BEGIN Extracted material

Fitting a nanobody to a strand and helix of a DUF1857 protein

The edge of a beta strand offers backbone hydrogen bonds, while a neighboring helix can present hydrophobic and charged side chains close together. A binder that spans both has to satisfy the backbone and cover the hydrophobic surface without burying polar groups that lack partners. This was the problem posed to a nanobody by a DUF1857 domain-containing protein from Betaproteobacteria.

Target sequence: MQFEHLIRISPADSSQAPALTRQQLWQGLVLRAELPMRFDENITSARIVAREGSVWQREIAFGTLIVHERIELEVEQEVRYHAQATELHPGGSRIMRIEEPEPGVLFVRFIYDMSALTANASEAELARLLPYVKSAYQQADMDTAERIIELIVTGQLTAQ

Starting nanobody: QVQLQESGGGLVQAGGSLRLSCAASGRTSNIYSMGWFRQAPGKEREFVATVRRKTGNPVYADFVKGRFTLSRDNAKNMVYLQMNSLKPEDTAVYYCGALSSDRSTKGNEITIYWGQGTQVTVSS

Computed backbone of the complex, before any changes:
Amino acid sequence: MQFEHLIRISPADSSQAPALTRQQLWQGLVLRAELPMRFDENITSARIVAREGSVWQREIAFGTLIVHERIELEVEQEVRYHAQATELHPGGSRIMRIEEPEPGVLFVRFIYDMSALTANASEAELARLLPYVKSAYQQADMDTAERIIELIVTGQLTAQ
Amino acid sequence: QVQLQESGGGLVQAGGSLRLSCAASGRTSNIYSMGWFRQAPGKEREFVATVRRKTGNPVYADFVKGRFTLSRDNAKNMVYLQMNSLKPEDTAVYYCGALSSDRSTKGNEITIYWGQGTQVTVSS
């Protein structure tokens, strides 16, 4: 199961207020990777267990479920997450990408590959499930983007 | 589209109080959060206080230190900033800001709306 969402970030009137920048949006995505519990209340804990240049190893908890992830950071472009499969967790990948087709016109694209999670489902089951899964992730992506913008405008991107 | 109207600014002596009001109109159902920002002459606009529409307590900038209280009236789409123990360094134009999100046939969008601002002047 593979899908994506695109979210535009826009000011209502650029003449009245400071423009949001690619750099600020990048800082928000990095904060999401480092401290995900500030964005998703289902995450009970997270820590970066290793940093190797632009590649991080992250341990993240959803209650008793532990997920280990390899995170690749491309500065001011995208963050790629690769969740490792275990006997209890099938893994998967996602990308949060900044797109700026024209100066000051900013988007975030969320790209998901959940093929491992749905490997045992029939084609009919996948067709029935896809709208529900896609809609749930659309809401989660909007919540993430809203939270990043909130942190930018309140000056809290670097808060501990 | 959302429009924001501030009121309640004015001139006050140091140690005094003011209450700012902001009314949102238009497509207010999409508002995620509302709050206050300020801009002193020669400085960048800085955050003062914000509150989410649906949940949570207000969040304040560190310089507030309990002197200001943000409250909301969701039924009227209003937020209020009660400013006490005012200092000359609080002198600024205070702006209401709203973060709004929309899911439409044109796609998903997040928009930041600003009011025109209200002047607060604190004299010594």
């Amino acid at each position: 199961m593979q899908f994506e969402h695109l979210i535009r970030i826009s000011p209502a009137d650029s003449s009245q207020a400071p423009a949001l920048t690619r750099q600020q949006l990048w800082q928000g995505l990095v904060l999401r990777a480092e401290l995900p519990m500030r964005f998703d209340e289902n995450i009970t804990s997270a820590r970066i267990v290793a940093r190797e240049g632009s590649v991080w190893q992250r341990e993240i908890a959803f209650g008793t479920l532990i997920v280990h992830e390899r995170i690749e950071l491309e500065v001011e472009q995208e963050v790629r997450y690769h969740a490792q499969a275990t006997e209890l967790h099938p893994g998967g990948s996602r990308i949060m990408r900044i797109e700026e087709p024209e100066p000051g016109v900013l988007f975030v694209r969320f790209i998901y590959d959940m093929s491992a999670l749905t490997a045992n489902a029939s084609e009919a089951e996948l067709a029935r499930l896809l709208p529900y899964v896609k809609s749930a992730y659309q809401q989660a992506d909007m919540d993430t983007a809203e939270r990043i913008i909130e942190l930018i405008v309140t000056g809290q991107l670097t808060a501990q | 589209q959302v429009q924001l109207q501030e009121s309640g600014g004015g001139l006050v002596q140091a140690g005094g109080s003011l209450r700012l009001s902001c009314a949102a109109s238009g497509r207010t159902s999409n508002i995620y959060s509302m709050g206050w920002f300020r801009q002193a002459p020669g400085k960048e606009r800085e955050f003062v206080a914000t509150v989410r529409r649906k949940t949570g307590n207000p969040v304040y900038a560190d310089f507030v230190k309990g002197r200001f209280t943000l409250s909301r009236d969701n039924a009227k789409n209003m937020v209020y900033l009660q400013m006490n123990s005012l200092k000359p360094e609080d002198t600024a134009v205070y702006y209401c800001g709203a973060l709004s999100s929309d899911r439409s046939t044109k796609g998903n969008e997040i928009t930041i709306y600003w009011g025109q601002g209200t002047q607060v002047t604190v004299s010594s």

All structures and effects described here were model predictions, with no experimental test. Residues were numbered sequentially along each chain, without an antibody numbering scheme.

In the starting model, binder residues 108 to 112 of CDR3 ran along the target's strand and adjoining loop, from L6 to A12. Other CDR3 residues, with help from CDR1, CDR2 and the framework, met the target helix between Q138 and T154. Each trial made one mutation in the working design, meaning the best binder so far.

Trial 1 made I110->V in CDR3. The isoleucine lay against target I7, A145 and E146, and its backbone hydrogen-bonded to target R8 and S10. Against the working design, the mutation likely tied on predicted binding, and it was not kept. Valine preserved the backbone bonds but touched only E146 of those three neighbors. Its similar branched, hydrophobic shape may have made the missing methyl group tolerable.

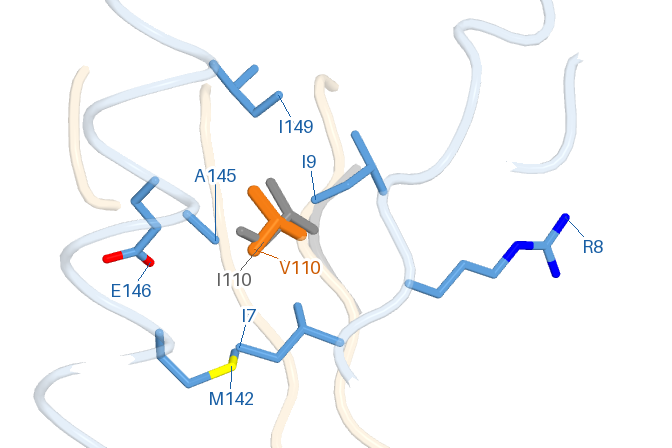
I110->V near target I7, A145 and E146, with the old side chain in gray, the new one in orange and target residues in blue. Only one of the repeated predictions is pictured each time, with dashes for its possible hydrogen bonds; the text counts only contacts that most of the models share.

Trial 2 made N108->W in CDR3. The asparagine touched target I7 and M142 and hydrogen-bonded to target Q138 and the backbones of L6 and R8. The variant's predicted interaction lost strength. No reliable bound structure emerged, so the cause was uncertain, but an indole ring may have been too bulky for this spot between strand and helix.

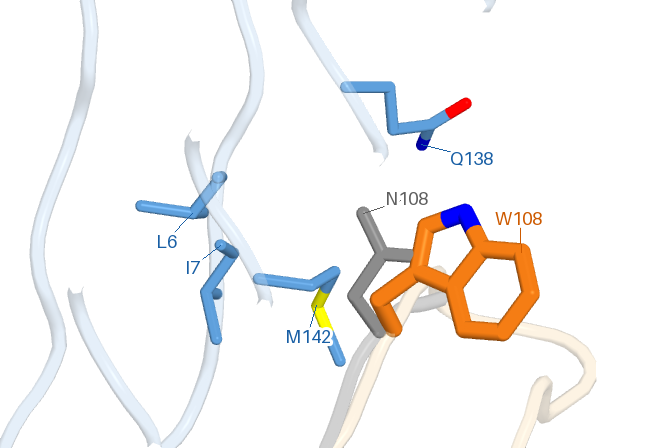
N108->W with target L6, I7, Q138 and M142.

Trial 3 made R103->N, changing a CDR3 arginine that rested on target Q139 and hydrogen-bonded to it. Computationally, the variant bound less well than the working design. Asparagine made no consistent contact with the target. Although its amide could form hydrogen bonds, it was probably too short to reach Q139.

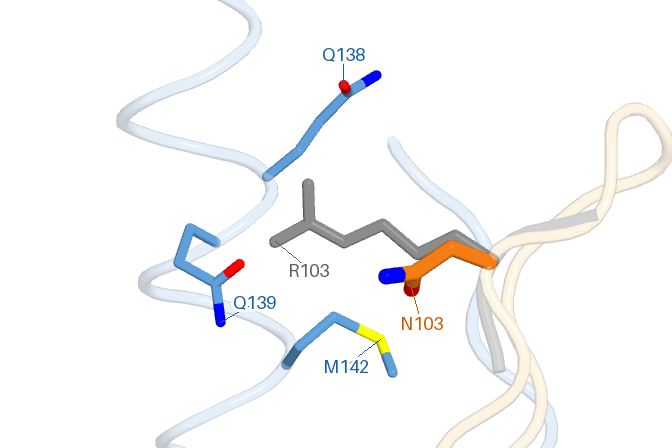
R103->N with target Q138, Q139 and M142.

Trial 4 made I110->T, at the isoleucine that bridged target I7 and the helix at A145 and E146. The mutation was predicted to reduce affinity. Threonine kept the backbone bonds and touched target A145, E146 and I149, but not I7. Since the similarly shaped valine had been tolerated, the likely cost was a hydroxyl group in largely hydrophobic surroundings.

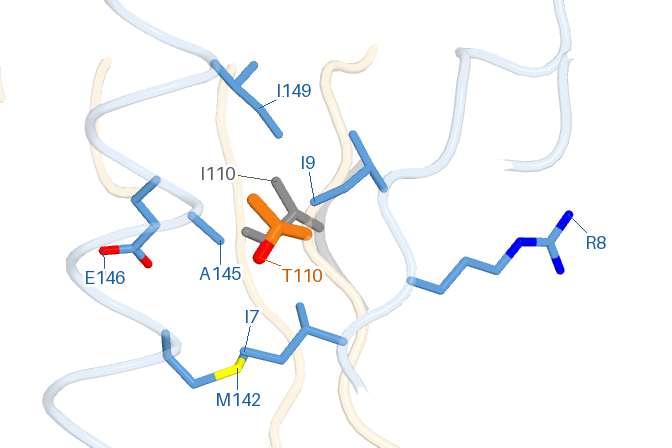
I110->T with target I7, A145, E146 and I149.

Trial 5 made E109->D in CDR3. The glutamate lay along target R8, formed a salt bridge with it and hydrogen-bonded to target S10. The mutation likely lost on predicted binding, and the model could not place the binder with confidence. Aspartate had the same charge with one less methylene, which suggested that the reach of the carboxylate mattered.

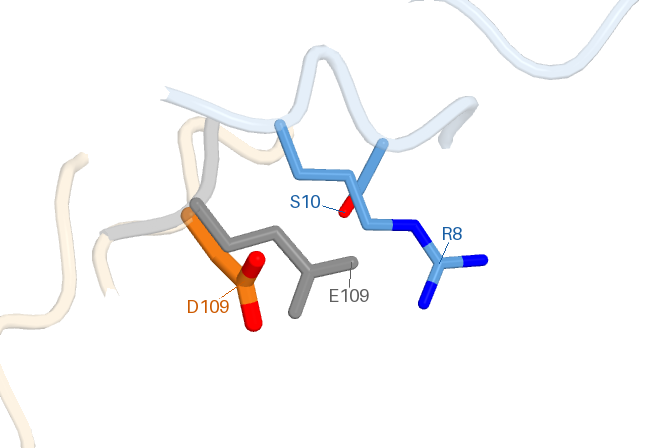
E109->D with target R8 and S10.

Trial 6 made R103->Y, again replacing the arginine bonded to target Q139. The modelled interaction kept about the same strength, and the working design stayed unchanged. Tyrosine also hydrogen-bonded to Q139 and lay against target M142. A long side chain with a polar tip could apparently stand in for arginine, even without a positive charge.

END Extracted material

## Work instruction
Where the data above reaches the line holding "All structures and", begin printing, and stop after the line holding "In the starting". Each line must be reproduced exactly, with nothing else added.

## Result
All structures and effects described here were model predictions, with no experimental test. Residues were numbered sequentially along each chain, without an antibody numbering scheme.

In the starting model, binder residues 108 to 112 of CDR3 ran along the target's strand and adjoining loop, from L6 to A12. Other CDR3 residues, with help from CDR1, CDR2 and the framework, met the target helix between Q138 and T154. Each trial made one mutation in the working design, meaning the best binder so far.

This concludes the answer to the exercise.